Sunday, September 30, 2007

Learn More About Digital Photography

Digital photography, as opposed to film photography, uses electronic devices to record and capture the image as binary data. It has opened up opportunities for amateurs to explore darkroom techniques which used to be reserved only for professionals with large amounts of money and experience. You are able to experiment with the camera settings, different styles of images can be tried out, and techniques improved all without the expense of film processing. Digital photography has also been adopted by many amateur snapshot photographers, who take advantage of the convenience in the form of sending images by email, placing them on the World Wide Web, or displaying them in digital picture frames.
Common Problems Associated With Photography:
Photography has long had its own language, and digital photography adds many new terms. Ever wonder what the difference was between a tripod and a monopod or just wondered what both of them do. Here are a few common terms and their meaning:
Image Sensors: Pixels and Image Sizes describe key concepts such as resolution, aspect ratio, and color depth that have a huge impact on your photographs.

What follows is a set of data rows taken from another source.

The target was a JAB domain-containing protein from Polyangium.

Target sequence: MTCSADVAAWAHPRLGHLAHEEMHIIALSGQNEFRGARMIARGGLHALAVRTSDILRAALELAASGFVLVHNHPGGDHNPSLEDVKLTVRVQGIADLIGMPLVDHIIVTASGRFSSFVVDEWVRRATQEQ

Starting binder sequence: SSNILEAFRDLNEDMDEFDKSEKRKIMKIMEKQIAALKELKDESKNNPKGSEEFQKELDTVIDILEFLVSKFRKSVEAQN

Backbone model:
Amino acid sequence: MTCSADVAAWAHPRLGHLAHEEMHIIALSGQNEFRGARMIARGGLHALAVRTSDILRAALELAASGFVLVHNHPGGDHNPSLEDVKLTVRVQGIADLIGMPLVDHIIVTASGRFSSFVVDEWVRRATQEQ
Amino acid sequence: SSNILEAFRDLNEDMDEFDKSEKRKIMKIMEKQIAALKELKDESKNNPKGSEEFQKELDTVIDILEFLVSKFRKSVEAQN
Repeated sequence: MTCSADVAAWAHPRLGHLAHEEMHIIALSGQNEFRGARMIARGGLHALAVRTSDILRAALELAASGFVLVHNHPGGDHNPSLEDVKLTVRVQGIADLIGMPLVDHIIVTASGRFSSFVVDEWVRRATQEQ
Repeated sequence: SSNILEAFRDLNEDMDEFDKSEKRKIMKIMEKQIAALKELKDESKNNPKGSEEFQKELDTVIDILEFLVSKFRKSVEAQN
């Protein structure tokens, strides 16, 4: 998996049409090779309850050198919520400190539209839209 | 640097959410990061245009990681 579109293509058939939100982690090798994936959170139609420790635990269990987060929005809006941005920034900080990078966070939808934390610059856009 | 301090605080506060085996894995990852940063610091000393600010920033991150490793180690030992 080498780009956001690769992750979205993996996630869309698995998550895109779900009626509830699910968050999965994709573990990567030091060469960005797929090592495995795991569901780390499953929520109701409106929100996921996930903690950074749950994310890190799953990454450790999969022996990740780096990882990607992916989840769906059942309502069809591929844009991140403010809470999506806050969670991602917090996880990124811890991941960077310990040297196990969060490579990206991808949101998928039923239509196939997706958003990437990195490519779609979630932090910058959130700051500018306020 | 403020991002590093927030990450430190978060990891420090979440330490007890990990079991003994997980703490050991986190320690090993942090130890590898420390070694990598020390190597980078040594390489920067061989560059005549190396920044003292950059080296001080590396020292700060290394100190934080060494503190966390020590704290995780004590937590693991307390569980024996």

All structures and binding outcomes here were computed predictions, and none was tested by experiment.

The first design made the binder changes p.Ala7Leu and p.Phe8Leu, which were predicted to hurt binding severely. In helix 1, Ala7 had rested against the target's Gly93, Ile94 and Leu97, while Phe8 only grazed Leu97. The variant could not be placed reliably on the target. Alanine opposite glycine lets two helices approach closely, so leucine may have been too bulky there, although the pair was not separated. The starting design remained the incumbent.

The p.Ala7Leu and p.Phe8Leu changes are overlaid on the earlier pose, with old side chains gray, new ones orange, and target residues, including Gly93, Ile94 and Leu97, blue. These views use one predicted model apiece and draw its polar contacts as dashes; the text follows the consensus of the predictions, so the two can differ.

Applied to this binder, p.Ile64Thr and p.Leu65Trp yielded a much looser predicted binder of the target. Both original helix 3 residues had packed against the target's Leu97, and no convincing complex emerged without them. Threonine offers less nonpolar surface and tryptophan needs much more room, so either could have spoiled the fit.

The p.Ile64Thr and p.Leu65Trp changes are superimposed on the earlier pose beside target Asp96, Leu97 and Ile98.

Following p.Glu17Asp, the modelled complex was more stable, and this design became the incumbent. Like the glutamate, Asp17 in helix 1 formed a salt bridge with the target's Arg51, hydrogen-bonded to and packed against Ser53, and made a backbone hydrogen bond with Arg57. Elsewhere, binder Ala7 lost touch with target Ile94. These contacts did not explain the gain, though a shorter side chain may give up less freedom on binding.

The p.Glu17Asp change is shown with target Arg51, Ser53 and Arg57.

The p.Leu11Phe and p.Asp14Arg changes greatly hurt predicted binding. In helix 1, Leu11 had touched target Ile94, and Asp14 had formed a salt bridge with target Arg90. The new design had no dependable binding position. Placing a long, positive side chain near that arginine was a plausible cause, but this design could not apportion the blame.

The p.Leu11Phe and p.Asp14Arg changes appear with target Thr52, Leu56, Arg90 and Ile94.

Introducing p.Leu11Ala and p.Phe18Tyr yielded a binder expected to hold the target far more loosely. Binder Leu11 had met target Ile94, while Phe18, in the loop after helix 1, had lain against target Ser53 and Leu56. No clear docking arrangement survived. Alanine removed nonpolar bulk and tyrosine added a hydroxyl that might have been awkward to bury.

Image longevity: Although digital image data does not degrade (film stock can fade), the media on which the digital images are stored can decay or become corrupt, leading to a loss of image integrity.

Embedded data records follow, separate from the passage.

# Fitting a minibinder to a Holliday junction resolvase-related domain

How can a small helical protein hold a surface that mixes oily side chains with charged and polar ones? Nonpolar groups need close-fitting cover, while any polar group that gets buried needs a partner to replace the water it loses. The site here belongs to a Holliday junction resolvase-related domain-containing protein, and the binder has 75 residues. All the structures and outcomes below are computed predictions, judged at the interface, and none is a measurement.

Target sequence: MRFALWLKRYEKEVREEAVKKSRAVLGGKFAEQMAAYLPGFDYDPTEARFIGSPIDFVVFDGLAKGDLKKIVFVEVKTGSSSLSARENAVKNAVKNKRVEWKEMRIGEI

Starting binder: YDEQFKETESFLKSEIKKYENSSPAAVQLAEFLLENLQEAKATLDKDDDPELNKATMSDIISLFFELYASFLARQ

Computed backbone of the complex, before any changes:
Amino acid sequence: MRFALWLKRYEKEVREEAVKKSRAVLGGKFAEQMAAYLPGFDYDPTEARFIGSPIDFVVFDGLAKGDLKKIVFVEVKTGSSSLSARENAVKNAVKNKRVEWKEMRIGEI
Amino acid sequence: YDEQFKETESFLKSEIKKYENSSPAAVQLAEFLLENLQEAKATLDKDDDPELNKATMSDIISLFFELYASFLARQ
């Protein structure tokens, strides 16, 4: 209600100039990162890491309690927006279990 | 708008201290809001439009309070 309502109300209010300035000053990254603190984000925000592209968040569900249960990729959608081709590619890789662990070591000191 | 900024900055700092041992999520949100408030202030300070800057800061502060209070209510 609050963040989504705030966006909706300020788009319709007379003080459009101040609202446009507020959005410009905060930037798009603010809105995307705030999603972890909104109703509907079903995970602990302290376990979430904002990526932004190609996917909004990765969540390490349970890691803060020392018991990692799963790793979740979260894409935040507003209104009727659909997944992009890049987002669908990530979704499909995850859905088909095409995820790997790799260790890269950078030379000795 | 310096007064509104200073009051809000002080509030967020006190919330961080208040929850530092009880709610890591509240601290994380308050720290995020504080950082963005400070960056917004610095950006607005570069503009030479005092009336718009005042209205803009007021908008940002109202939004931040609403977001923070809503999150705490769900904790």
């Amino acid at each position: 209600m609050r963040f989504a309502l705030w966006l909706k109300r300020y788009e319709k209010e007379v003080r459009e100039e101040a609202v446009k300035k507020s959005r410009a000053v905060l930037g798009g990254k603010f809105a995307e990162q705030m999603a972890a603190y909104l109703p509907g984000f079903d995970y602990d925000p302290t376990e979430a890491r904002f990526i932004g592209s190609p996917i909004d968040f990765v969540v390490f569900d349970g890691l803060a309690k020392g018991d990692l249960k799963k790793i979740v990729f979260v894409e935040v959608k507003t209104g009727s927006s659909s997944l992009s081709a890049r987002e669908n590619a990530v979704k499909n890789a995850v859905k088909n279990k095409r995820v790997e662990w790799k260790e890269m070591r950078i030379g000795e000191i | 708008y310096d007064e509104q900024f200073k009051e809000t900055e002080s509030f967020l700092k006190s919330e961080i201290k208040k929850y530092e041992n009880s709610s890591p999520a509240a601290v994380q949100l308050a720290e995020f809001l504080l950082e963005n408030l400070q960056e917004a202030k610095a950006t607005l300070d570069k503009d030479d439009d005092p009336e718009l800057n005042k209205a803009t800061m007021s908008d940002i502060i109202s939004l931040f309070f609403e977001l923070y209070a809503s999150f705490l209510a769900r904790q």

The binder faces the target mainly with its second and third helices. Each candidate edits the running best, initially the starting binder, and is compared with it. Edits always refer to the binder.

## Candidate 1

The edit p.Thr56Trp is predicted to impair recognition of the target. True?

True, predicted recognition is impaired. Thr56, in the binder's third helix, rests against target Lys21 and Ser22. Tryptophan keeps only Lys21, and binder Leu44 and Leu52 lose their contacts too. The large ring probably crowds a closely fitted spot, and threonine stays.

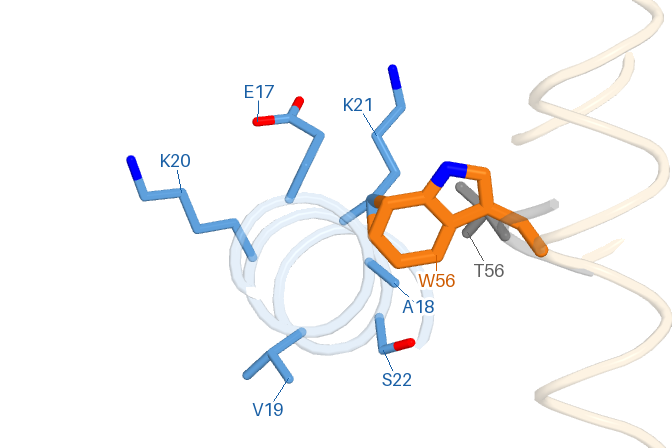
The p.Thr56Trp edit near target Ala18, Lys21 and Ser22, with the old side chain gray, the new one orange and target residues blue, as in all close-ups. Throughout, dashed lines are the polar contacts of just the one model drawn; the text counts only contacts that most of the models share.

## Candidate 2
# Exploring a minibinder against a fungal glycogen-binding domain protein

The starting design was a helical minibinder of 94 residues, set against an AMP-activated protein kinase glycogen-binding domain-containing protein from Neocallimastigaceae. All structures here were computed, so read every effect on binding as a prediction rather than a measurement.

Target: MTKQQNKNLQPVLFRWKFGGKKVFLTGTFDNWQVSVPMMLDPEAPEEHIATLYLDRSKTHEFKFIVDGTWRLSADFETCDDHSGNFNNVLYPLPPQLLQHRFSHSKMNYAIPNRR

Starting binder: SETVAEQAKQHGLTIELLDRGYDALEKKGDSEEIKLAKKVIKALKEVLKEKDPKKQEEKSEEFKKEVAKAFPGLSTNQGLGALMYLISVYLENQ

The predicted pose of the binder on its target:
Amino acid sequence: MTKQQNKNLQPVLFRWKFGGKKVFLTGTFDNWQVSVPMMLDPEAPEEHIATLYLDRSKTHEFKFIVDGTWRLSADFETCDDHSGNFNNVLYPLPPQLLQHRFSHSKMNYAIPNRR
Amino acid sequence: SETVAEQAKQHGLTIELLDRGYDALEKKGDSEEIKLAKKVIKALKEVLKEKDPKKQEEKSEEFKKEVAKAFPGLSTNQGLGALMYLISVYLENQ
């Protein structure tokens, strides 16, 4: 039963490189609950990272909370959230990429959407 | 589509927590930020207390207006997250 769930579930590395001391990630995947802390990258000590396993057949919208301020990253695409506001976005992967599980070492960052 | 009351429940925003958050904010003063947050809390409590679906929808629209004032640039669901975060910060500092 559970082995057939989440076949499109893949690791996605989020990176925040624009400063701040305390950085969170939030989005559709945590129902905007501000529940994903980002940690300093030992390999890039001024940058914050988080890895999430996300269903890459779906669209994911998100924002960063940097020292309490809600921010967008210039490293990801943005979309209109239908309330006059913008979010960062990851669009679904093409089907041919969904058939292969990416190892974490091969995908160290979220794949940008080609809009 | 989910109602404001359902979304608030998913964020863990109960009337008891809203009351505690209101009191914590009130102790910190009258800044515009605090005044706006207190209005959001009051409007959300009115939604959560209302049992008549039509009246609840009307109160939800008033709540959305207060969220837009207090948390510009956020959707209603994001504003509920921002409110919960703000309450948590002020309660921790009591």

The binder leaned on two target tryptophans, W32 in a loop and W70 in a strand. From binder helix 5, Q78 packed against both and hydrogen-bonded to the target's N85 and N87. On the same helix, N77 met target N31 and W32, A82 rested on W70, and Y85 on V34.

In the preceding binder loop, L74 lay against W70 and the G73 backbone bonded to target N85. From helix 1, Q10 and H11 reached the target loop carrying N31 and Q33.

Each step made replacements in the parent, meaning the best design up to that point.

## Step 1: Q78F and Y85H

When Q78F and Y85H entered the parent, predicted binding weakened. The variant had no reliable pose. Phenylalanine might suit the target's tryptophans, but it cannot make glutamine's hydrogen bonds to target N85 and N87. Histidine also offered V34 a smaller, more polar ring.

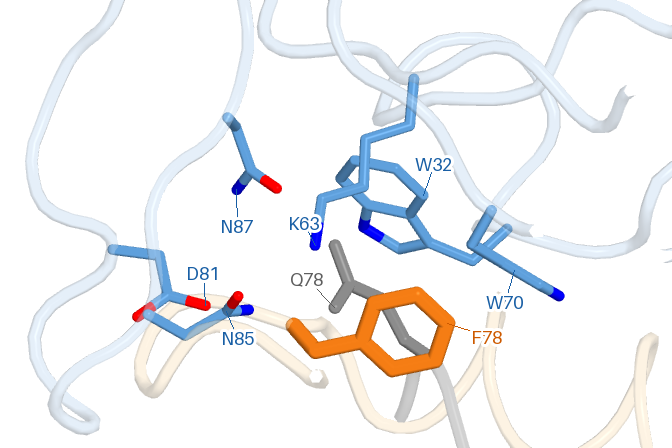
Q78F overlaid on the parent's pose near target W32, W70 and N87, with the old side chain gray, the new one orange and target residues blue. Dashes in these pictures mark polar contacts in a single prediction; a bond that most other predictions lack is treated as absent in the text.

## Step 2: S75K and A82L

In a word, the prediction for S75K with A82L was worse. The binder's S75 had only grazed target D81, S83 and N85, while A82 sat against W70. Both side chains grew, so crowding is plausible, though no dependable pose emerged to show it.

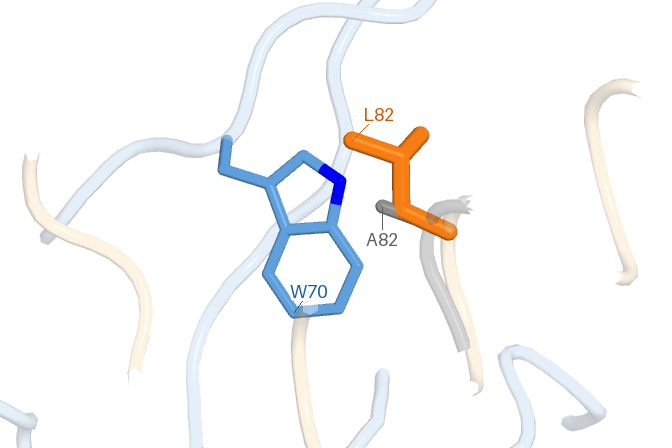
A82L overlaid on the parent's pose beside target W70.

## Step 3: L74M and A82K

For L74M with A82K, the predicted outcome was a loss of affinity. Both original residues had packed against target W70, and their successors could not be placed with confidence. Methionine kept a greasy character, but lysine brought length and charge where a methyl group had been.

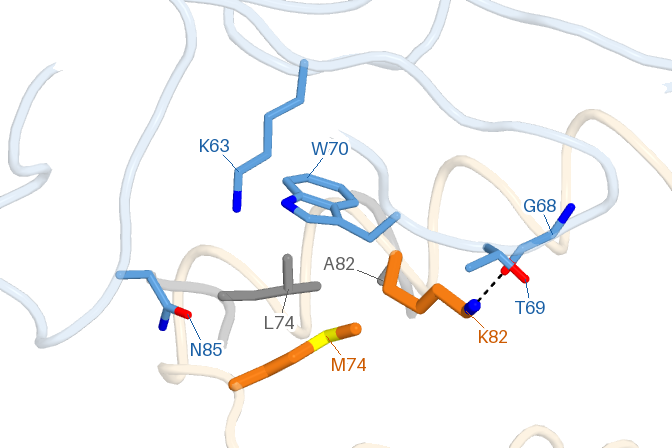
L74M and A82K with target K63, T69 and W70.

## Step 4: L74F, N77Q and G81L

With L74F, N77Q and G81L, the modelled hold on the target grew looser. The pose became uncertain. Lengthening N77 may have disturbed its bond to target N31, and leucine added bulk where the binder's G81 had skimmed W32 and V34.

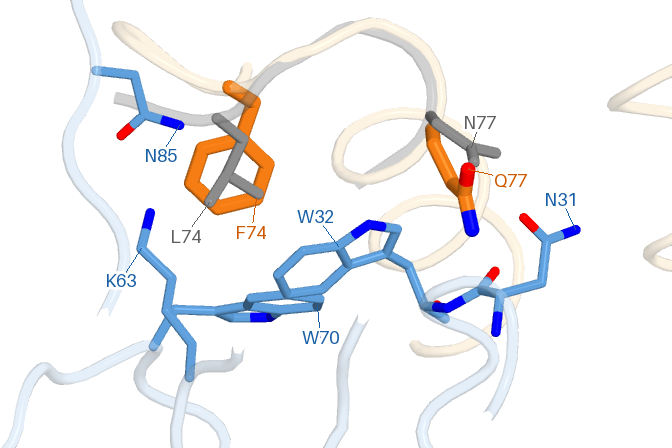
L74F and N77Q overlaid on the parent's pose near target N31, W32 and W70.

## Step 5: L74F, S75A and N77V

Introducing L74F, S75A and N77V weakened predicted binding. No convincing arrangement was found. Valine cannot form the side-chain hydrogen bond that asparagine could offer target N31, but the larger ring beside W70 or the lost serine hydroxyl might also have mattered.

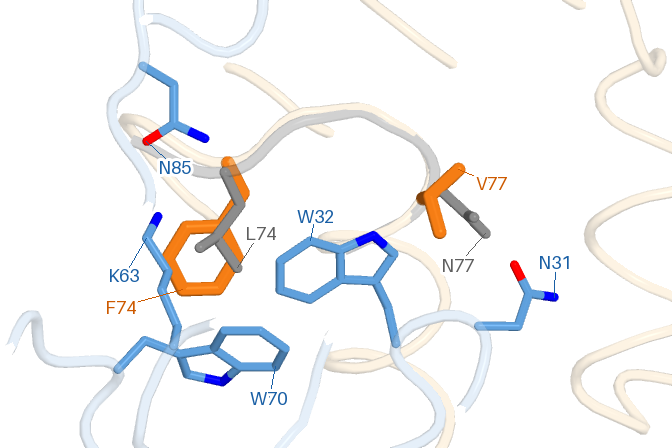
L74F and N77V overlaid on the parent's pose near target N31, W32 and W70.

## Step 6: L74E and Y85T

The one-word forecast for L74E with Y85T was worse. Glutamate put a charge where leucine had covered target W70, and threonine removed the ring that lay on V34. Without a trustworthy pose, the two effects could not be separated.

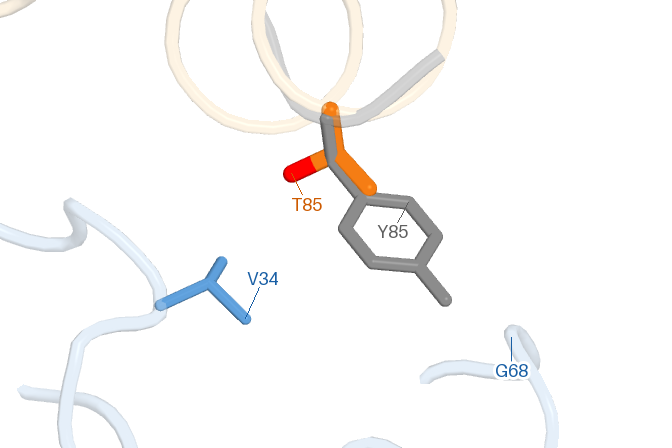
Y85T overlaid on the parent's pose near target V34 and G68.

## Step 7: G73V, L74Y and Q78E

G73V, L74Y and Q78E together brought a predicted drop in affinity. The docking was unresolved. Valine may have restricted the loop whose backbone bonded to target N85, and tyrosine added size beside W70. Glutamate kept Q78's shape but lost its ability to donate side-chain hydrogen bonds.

Image browser: An application that enables you to view digital photos.
Image editor: A computer program that enables you to adjust a photo to improve its appearance.

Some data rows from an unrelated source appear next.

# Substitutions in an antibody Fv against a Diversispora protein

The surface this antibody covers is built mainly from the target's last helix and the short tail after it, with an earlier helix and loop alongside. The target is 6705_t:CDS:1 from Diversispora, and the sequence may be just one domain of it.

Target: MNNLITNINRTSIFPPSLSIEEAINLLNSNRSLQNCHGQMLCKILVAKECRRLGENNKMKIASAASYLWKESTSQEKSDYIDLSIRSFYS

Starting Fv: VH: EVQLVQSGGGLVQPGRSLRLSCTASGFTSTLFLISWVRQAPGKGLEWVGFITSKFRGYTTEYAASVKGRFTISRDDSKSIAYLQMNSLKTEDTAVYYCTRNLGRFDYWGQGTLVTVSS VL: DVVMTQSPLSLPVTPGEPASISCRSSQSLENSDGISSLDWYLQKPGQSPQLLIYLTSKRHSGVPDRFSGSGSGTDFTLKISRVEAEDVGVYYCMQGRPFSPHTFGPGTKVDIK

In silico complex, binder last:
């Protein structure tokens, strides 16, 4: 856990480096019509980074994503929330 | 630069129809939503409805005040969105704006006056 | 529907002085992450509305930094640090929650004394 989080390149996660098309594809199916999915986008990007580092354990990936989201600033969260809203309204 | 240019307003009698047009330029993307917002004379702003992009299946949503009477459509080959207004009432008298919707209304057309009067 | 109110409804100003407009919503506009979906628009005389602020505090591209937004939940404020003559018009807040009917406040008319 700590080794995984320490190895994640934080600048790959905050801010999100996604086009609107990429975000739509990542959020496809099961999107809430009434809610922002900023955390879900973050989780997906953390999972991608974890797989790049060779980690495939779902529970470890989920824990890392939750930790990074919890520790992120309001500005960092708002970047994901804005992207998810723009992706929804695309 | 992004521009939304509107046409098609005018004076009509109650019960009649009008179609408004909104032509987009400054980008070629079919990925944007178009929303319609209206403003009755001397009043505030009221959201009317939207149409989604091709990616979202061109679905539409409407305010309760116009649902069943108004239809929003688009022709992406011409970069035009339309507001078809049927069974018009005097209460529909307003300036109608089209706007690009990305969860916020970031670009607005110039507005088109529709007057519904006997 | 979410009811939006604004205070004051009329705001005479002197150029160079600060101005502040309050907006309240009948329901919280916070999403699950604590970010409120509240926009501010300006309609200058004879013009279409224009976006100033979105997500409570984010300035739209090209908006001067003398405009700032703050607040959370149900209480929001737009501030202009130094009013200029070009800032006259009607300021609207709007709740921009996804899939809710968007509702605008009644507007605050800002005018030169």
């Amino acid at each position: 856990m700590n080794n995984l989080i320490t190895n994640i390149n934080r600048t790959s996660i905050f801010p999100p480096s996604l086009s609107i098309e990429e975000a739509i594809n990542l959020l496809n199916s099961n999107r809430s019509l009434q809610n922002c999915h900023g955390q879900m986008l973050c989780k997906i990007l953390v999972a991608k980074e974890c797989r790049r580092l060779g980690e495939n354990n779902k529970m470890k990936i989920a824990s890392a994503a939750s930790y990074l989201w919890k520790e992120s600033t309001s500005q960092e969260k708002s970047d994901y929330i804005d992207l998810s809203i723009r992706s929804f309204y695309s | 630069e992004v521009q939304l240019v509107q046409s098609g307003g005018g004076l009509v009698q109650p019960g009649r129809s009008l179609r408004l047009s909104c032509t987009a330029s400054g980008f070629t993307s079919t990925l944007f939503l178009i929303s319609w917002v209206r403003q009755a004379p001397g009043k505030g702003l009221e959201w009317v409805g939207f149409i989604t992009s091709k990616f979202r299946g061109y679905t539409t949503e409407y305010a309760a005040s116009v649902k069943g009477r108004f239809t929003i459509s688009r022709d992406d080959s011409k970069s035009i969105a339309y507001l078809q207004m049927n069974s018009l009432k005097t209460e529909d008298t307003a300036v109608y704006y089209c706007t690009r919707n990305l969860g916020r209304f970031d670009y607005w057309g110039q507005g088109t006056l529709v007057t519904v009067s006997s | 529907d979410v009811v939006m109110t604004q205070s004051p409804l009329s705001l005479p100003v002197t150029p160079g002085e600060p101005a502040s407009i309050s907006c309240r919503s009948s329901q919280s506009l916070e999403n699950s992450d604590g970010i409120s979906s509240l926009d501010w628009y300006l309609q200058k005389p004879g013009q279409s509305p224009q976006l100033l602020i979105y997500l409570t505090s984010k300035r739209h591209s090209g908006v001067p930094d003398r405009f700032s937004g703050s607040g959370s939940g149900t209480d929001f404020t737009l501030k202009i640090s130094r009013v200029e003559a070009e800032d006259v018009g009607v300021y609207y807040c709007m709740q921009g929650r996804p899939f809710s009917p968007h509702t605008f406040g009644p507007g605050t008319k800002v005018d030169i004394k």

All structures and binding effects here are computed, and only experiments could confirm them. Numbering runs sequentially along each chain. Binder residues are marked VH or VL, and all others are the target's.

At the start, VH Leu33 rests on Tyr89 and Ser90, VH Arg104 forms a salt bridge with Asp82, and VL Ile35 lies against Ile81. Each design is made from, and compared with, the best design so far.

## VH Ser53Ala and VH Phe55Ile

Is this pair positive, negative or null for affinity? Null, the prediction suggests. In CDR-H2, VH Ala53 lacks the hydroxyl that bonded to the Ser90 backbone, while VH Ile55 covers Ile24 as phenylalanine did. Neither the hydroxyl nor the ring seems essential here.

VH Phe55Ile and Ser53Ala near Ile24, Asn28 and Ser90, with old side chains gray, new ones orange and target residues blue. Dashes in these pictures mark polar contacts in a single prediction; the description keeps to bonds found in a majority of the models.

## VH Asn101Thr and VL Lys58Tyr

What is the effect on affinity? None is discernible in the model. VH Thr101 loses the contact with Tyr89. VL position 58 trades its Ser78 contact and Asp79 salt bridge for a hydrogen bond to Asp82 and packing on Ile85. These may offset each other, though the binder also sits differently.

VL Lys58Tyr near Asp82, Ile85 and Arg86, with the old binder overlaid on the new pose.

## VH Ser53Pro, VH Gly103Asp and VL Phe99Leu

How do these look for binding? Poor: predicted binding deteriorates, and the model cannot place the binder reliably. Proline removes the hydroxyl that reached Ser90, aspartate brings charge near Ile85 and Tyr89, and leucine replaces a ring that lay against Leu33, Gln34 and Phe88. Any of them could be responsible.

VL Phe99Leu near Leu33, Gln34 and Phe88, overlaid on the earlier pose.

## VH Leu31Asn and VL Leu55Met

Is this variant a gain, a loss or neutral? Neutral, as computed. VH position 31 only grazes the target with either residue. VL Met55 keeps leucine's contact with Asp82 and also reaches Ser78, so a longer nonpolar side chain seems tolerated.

Digital manipulation: A digital image can be modified and manipulated much easier and faster than with traditional negative and print methods.
Say good bye to light problems:
Digital photography has made it possible to quickly and easily take a pair of images of low-light environments: one with flash to capture detail and one without flash to capture ambient illumination. Digital photography bypasses the physical world altogether and directly captures the light from a scene onto a light-sensitive chip and saves the image as a computer file.
Tools and Equipment
Camera equipment has made great strides over the past century in mimicking how the human eye perceives the three-dimensional world within a two-dimensional medium. Cameras with digital sensors that are smaller than the typical 35mm film size will have a smaller field or angle of view when used with a lens of the same focal length. Cameras with high mega pixel ratings take larger pictures with more detail. Cameras with a direct electronic camera-to-computer interface are preferable to those requiring the use of an external memory card.
Digital cameras now outsell film cameras and include features that are not found in film cameras such as the ability to shoot video and record audio. Digital cameras can be much smaller than film cameras of equivalent quality.